About this exercise:
The line with "L80D with the" marks the first line to copy, and the line with "Q33I near the" marks the last. Transcribe that stretch of the data below exactly, without pictures.

Input for this task:
# # #
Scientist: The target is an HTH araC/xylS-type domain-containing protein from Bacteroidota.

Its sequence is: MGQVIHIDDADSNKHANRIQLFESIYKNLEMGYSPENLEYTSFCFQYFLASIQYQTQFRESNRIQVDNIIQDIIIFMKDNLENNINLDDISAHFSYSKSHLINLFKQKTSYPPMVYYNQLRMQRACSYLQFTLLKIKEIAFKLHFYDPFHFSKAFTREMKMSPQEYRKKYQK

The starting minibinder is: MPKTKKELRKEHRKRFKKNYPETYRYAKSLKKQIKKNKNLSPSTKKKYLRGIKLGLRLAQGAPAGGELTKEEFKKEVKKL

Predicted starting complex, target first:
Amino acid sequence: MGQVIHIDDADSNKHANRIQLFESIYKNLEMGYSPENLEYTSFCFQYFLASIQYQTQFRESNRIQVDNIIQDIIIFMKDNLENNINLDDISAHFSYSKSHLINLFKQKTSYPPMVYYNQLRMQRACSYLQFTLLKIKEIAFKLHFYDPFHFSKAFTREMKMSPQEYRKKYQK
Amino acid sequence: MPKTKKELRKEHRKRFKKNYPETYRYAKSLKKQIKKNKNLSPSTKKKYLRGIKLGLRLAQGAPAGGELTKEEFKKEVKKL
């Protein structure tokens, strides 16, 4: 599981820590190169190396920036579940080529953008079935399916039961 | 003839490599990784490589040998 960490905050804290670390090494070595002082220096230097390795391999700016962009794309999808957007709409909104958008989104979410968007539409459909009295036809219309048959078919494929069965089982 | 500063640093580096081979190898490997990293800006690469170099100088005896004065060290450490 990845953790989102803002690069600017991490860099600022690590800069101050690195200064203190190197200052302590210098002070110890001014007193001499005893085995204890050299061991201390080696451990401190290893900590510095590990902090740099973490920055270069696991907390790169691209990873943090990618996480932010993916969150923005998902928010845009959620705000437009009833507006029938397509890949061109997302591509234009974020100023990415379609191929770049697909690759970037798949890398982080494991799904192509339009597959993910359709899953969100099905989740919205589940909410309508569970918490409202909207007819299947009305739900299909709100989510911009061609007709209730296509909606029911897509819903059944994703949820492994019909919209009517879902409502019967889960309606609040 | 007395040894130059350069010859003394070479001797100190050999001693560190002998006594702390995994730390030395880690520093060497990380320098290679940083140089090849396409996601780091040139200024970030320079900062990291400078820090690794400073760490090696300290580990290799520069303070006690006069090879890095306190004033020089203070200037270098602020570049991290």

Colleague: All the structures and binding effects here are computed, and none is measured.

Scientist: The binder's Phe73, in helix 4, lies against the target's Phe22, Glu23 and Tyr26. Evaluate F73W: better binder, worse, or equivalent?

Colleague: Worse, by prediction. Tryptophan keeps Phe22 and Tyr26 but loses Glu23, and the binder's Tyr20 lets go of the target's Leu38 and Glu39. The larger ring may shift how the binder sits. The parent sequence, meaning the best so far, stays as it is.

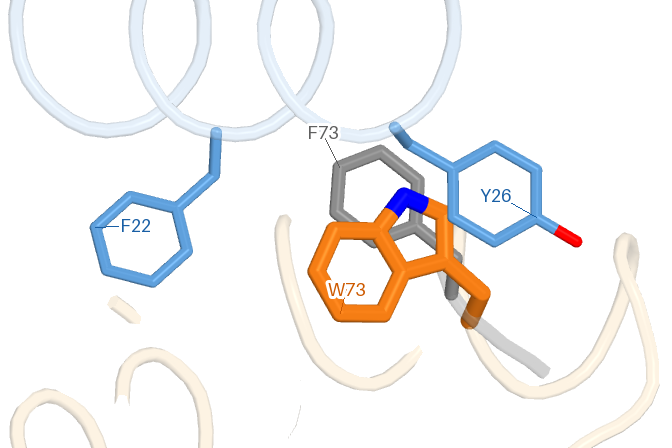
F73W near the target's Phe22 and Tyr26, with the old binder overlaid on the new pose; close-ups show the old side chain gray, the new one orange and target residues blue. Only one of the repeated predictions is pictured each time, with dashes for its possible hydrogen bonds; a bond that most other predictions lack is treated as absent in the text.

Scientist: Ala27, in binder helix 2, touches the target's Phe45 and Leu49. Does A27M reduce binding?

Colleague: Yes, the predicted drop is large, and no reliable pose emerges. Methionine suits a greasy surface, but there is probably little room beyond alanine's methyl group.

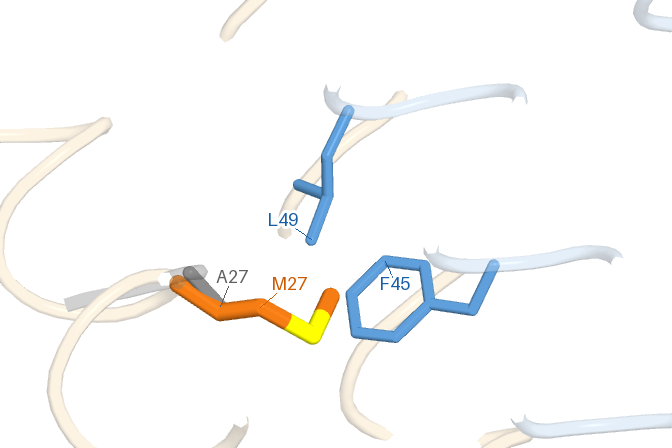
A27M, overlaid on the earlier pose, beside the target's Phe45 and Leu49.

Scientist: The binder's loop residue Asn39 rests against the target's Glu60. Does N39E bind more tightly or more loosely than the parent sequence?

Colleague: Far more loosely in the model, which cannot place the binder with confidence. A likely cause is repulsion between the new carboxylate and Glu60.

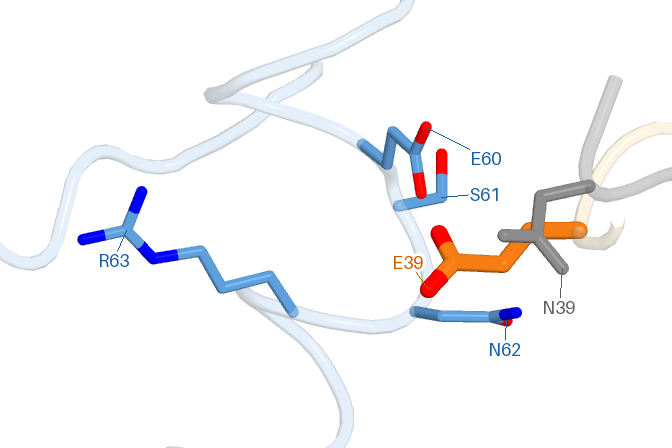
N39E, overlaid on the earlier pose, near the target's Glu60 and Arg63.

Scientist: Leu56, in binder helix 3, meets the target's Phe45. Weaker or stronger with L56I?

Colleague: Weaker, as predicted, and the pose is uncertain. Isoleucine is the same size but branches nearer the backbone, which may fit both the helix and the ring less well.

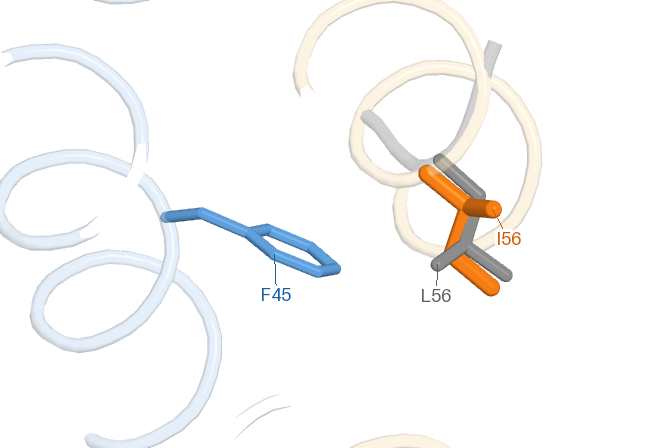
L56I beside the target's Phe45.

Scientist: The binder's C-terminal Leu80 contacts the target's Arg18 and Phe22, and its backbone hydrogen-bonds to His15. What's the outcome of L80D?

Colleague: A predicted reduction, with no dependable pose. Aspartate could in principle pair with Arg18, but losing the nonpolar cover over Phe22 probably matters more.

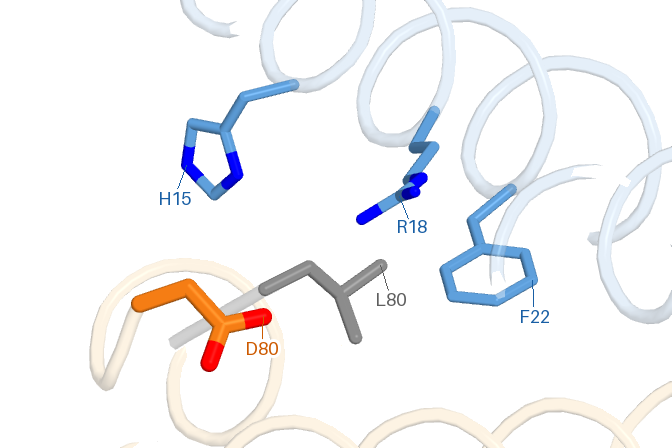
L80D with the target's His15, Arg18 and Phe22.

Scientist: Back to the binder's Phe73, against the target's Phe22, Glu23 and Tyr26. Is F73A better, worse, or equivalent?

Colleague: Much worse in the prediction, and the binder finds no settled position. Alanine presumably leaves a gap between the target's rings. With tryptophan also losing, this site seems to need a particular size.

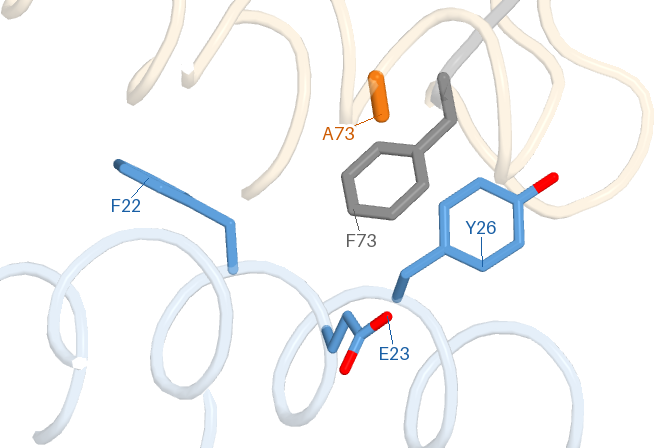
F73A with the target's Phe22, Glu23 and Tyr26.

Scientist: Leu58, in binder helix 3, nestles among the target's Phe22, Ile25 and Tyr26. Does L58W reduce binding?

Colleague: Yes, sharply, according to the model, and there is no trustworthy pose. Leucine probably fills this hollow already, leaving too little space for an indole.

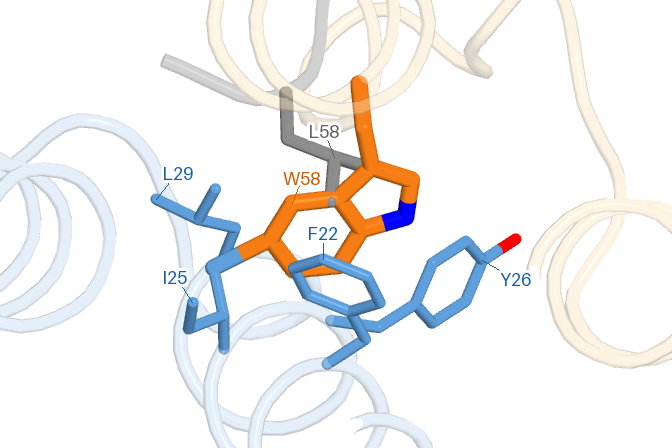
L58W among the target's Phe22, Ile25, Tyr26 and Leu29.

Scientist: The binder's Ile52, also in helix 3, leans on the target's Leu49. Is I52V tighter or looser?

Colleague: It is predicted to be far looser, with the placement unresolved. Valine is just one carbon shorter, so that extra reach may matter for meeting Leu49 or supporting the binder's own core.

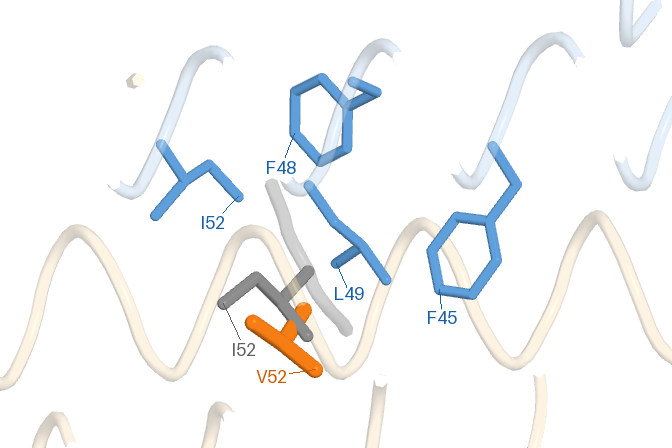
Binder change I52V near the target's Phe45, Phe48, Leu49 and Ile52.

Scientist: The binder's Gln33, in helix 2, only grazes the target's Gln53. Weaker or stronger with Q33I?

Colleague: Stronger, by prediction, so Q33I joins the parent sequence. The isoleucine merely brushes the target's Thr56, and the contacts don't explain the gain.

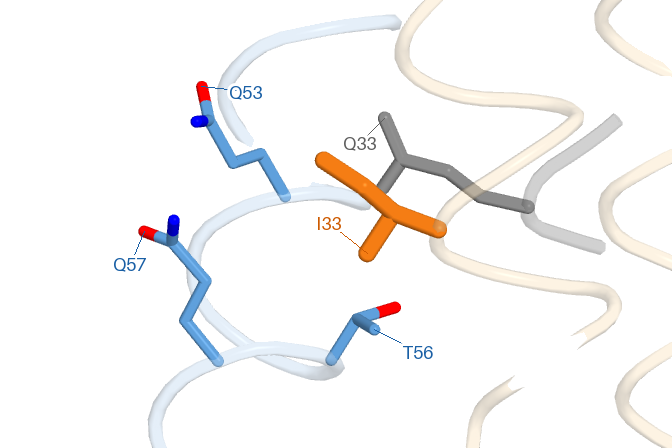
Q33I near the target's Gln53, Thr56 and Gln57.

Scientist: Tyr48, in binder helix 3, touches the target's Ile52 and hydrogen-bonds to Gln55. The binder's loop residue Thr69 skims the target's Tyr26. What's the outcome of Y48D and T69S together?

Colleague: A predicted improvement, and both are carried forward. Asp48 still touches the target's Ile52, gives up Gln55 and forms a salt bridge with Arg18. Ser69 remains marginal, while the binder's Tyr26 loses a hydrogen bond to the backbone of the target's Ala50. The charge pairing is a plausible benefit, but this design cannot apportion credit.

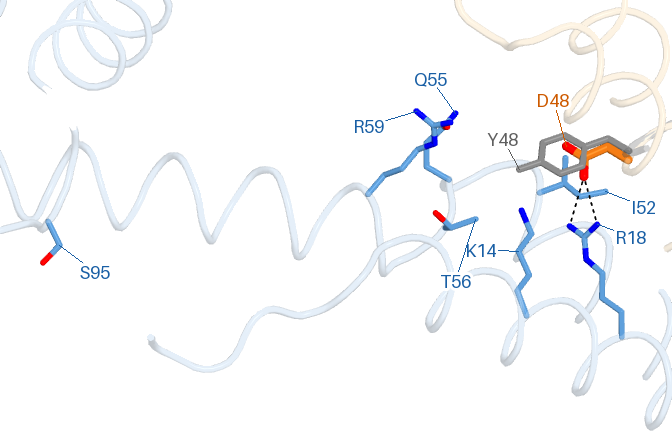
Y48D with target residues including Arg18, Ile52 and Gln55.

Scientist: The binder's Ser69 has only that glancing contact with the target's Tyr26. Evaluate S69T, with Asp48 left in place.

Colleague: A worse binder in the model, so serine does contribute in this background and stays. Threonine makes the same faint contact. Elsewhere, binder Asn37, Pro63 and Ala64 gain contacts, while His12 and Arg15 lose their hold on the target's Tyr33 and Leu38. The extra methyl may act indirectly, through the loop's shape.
# # #
Result for this exercise:
L80D with the target's His15, Arg18 and Phe22.

Scientist: Back to the binder's Phe73, against the target's Phe22, Glu23 and Tyr26. Is F73A better, worse, or equivalent?

Colleague: Much worse in the prediction, and the binder finds no settled position. Alanine presumably leaves a gap between the target's rings. With tryptophan also losing, this site seems to need a particular size.

F73A with the target's Phe22, Glu23 and Tyr26.

Scientist: Leu58, in binder helix 3, nestles among the target's Phe22, Ile25 and Tyr26. Does L58W reduce binding?

Colleague: Yes, sharply, according to the model, and there is no trustworthy pose. Leucine probably fills this hollow already, leaving too little space for an indole.

L58W among the target's Phe22, Ile25, Tyr26 and Leu29.

Scientist: The binder's Ile52, also in helix 3, leans on the target's Leu49. Is I52V tighter or looser?

Colleague: It is predicted to be far looser, with the placement unresolved. Valine is just one carbon shorter, so that extra reach may matter for meeting Leu49 or supporting the binder's own core.

Binder change I52V near the target's Phe45, Phe48, Leu49 and Ile52.

Scientist: The binder's Gln33, in helix 2, only grazes the target's Gln53. Weaker or stronger with Q33I?

Colleague: Stronger, by prediction, so Q33I joins the parent sequence. The isoleucine merely brushes the target's Thr56, and the contacts don't explain the gain.

Q33I near the target's Gln53, Thr56 and Gln57.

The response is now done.